The company provides cloud storage using spare capacity in datacenters around the world, with more than 24,000 points of presence in over 100 countries. Storj treats this spare capacity as a globally distributed store, sharding incoming files and objects, typically into 80 x 64MB fragments, and spreading them plus error correcting erasure codes code around the centers. It competes with Amazon, Azure, Google, Backblaze and other CSPs as a cloud storage provider, offering, it says, lower costs and higher speed retrievals. Customers’ data is retrieved by a subset of the data centers nearest to the customer holding the file fragments, operating in parallel to have the rebuilt file delivered to the customer.

COO John Gleeson told us: “Storj’s network can be up to three times faster than a CDN for software distribution.”

He said the network is also being used to hold the data for Generative AI models, open source ones in particular. Storj says this data is needed in 100GB to 10TB amounts for model creation and file tuning, and in 1MB or smaller amounts for model execution. Data sets and models are transferred between storage and training environments. Ultimately any output of AI model workloads is delivered over a private network or the public internet.

We understand Storj has won a 6PB deal against a major object storage player.

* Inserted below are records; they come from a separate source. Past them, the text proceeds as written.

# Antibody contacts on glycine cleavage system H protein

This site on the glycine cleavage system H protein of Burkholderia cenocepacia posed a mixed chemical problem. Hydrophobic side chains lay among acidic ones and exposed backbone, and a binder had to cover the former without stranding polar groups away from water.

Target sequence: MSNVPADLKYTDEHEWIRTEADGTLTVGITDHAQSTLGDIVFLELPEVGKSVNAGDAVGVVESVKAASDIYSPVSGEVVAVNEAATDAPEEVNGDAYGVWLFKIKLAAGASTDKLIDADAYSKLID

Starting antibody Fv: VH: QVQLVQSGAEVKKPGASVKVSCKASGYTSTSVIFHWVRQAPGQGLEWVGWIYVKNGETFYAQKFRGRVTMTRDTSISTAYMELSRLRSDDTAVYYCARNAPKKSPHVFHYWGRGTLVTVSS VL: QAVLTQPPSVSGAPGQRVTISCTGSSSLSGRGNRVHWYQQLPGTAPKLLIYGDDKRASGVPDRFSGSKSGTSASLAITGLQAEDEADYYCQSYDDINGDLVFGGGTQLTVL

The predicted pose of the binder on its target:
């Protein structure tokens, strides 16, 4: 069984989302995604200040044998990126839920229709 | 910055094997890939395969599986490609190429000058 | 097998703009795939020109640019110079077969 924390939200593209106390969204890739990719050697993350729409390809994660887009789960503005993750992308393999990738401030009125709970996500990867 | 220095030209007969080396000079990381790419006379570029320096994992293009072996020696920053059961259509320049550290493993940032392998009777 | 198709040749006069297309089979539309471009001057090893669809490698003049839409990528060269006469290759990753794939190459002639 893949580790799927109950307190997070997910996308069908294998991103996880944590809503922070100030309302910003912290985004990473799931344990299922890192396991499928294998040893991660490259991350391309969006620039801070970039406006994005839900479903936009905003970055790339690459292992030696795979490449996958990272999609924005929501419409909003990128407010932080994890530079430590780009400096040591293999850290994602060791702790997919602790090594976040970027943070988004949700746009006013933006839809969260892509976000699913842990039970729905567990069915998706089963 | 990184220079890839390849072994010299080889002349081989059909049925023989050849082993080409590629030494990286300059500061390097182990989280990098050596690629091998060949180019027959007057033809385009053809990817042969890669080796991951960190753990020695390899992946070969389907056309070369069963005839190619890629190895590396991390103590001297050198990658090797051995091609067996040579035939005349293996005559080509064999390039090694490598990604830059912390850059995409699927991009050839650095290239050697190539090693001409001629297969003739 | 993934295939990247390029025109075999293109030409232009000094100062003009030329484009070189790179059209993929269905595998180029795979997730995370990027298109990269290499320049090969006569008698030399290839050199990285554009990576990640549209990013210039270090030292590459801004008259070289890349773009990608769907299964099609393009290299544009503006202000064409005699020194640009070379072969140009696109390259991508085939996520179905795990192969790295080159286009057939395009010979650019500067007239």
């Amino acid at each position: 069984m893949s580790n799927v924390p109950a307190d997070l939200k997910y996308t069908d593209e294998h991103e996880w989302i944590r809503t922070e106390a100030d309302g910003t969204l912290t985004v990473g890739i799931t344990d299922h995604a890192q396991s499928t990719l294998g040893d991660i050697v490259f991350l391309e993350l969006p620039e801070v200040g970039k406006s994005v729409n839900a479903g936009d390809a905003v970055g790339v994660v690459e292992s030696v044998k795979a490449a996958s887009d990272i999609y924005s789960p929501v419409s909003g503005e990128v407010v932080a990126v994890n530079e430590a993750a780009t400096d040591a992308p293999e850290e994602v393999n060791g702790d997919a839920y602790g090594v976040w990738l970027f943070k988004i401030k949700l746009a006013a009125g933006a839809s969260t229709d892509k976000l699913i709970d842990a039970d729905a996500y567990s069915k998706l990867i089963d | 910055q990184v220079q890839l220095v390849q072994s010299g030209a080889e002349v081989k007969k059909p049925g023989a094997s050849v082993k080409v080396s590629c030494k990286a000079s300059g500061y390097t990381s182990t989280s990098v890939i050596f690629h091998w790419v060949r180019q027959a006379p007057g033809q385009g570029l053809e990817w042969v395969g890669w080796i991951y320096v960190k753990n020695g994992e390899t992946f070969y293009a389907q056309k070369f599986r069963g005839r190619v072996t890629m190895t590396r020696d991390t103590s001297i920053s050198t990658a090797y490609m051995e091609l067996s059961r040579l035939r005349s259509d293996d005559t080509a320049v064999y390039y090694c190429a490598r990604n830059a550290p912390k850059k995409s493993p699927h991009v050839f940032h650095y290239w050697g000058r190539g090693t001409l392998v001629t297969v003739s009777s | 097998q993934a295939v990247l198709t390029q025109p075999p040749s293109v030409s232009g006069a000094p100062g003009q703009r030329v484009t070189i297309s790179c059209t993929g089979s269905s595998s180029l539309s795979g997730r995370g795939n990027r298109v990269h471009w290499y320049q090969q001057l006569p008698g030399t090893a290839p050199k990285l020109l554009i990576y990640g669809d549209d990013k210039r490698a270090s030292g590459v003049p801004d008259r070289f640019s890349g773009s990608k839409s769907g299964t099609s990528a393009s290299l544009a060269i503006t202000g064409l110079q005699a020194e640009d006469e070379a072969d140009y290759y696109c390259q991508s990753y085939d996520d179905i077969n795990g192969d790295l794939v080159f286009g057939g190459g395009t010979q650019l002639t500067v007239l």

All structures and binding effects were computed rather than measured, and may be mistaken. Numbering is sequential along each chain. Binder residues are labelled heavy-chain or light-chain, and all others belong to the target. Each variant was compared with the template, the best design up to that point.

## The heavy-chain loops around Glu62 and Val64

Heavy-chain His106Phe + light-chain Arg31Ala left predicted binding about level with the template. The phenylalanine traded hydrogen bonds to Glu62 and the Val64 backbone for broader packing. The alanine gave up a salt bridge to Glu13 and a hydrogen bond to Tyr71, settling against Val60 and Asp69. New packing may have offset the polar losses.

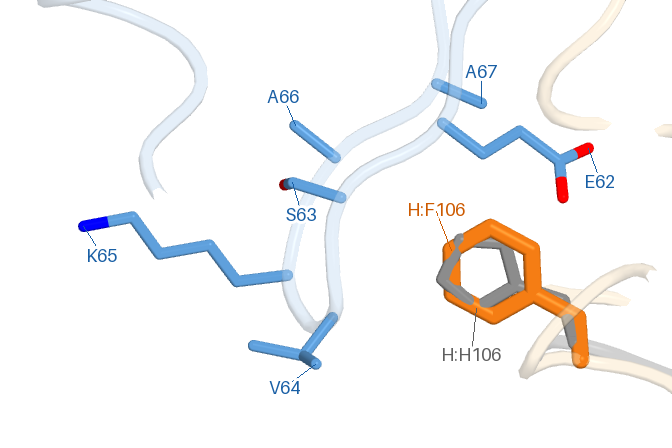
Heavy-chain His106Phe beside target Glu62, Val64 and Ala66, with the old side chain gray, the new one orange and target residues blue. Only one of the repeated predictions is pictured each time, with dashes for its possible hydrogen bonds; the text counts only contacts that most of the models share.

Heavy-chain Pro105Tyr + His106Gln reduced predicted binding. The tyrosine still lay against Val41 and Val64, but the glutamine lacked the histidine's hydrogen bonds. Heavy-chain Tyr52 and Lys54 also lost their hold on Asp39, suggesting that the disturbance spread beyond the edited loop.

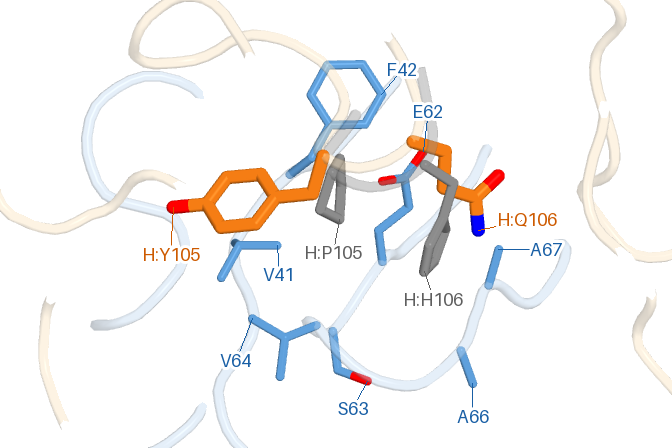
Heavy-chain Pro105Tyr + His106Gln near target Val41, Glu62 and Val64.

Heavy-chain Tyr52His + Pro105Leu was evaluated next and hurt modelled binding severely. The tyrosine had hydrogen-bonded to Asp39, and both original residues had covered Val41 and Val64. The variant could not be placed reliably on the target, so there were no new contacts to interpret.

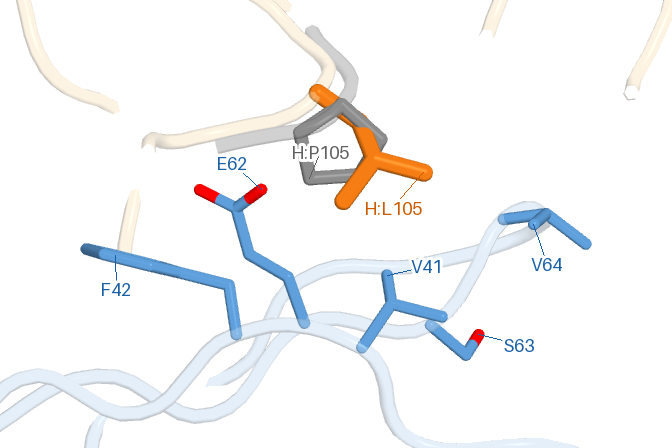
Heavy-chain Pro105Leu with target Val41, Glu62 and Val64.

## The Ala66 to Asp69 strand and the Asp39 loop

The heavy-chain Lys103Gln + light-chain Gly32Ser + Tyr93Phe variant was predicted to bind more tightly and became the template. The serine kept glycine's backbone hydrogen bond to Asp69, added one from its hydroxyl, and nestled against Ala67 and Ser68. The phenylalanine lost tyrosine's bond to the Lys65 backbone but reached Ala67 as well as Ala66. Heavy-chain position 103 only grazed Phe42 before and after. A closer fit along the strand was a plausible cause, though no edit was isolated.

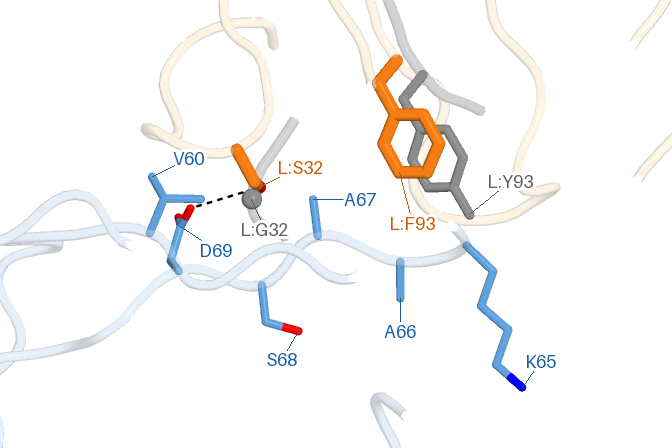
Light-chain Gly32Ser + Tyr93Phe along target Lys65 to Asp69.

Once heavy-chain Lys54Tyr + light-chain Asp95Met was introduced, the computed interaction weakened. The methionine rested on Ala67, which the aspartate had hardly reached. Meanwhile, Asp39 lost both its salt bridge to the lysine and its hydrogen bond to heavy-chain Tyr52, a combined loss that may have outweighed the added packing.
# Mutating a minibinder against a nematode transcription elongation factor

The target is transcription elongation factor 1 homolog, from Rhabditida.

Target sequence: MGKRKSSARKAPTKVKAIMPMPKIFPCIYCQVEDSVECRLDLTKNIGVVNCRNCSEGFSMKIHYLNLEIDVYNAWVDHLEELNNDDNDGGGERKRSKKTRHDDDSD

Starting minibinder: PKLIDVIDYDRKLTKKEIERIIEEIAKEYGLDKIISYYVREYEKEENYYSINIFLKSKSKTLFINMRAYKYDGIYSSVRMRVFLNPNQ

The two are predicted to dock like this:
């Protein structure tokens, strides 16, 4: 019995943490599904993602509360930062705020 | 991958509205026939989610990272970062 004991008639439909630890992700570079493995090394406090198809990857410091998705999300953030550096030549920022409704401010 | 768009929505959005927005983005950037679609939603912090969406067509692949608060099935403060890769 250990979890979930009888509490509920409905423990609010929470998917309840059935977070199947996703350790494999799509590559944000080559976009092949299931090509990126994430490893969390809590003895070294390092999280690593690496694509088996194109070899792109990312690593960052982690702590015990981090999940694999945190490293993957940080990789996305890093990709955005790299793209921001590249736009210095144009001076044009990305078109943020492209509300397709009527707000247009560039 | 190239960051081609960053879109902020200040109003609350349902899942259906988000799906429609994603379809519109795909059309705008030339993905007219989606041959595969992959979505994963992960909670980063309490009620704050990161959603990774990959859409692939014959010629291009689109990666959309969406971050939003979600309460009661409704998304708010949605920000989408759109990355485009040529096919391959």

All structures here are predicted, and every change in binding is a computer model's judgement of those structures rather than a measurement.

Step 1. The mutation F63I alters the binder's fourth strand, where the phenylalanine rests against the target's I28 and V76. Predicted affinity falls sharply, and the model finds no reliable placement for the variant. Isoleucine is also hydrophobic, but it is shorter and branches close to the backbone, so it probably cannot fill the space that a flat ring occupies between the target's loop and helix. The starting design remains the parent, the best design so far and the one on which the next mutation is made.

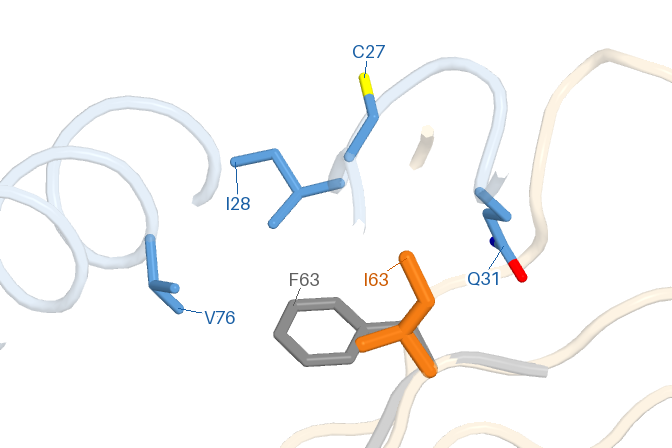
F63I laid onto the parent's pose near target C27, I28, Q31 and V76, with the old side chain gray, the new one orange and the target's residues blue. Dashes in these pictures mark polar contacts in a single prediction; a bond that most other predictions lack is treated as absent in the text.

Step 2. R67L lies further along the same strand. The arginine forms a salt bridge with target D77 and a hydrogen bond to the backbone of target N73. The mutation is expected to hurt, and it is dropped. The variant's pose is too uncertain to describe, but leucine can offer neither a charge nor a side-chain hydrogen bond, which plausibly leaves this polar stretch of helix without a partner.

Storj says it is is a viable alternative to the hyperscaler clouds for model and training data set  storage and distribution. A test performed as part of Storj’s own white paper appeared to show that Storj performance is better than standard Amazon S3, although slower than S3 Accelerated Transfer: 

Storj storage costs less than Amazon S3, another of its own charts appears to indicate:

This means, it says, that when the mean download time is combined with cost to provide a download speed per dollar measure, Storj outperforms Amazon:

Its channel is an important growth driver, with one new channel partner reporting a 500 percent revenue increase from one year to the next. The firm said Storj can add capacity to its network faster than a big CSP could buy, install and deploy the same amount of capacity, according to the company.

A white paper describing Storj’s AT model training data storage capabilities is available here (registration required). The charts above were sourced from this paper.

Comment

The decentralized storage concept, shorn of its prior crypto-currency payment terms and fiat currency abolition ambitions, is becoming recognized as a realistic cloud storage technology. Suppliers like Storj, Cubbit, and Impossible Cloud are demonstrating that it is reliable, fast, and secure, and can be used without application software changes.

Their big advantage over the tier 1 and 2 CSPs is that they don’t have to build and operate datacenters. AWS, Azure, Google and others, who do bear that cost, could respond to this disruptive innovation to their business by setting up their own decentralized storage tier using spare capacity in third-party datacenters. Indeed they could use spare capacity in their own existing customer’s datacenters, offering them lower price cloud storage in return instead of a cash payment.